**EXERCISE DESCRIPTION**
Reproduce word for word the line holding "HC I58R put" and all lines after it in the data, through the end, leaving out pictures.

# # #

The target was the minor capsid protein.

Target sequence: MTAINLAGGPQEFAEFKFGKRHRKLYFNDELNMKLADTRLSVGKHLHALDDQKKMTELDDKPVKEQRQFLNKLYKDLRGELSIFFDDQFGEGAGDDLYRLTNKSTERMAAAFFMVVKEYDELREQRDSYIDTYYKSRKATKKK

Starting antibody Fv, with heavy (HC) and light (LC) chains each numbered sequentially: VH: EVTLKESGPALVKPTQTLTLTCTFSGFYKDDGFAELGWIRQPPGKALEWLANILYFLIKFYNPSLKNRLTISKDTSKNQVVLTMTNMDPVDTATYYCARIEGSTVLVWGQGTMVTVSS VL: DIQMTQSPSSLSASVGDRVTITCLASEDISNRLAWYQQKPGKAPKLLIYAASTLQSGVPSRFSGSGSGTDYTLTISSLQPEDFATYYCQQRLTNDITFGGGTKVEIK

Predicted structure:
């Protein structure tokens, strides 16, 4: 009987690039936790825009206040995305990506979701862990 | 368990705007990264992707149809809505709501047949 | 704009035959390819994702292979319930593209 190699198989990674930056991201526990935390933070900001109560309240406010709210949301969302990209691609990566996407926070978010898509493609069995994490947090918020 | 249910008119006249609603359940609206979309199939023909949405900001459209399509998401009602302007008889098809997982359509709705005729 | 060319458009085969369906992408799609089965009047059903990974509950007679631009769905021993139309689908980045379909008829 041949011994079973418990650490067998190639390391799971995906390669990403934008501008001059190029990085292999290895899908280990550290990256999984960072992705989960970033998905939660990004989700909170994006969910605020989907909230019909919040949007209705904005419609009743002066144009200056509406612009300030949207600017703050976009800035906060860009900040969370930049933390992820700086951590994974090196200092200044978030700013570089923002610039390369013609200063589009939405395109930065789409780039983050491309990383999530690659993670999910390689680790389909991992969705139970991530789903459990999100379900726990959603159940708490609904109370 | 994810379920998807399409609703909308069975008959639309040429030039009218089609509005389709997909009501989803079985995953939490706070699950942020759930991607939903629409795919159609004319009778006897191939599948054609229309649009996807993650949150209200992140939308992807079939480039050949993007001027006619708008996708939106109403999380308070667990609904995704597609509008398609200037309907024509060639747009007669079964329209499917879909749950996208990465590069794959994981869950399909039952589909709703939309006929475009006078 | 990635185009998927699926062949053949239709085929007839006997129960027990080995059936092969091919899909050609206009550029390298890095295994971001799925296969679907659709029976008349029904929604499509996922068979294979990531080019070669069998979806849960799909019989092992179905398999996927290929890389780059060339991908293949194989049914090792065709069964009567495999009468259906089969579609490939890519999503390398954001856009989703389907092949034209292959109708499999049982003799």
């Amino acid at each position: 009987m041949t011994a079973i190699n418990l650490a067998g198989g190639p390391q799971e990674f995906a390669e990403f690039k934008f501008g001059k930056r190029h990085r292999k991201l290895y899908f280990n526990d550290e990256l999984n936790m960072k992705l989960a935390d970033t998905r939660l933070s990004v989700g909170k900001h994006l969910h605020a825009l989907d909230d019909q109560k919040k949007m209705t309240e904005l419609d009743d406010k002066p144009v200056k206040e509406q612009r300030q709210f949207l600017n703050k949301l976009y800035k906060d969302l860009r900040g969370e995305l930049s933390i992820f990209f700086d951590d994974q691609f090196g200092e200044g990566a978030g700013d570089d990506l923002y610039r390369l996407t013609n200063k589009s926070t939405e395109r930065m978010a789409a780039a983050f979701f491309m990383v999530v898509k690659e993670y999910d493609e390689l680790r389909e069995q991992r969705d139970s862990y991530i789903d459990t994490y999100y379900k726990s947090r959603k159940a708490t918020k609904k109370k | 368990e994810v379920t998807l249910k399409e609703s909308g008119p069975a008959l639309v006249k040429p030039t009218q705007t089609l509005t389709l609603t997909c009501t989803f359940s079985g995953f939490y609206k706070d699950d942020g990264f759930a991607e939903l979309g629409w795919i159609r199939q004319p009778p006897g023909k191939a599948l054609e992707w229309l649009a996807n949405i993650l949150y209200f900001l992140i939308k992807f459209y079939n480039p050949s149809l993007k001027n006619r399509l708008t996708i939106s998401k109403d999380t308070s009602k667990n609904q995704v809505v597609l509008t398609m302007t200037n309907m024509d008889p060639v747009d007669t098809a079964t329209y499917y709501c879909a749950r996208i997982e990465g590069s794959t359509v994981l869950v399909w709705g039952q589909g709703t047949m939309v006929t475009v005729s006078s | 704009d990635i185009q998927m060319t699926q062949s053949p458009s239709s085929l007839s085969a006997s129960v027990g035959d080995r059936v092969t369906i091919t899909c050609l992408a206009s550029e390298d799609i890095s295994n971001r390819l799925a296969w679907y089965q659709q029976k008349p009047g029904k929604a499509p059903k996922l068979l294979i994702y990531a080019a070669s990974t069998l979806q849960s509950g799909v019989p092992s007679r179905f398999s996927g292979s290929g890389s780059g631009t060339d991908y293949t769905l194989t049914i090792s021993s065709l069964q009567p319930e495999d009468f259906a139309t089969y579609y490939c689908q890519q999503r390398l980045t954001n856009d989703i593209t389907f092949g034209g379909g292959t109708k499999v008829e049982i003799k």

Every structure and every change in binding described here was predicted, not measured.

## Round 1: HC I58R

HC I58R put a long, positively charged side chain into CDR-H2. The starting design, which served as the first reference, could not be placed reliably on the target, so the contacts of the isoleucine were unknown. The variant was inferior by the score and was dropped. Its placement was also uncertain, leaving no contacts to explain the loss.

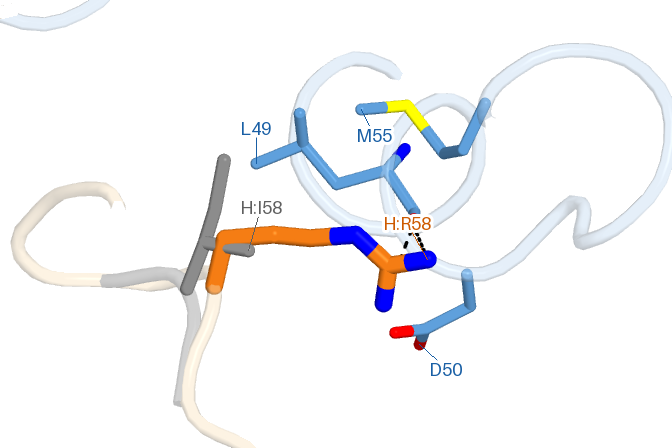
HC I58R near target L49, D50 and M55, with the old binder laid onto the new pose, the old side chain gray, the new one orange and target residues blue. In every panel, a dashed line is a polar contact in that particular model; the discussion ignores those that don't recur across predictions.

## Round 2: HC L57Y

# # #

**RESPONSE AREA**
HC I58R put a long, positively charged side chain into CDR-H2. The starting design, which served as the first reference, could not be placed reliably on the target, so the contacts of the isoleucine were unknown. The variant was inferior by the score and was dropped. Its placement was also uncertain, leaving no contacts to explain the loss.

HC I58R near target L49, D50 and M55, with the old binder laid onto the new pose, the old side chain gray, the new one orange and target residues blue. In every panel, a dashed line is a polar contact in that particular model; the discussion ignores those that don't recur across predictions.

## Round 2: HC L57Y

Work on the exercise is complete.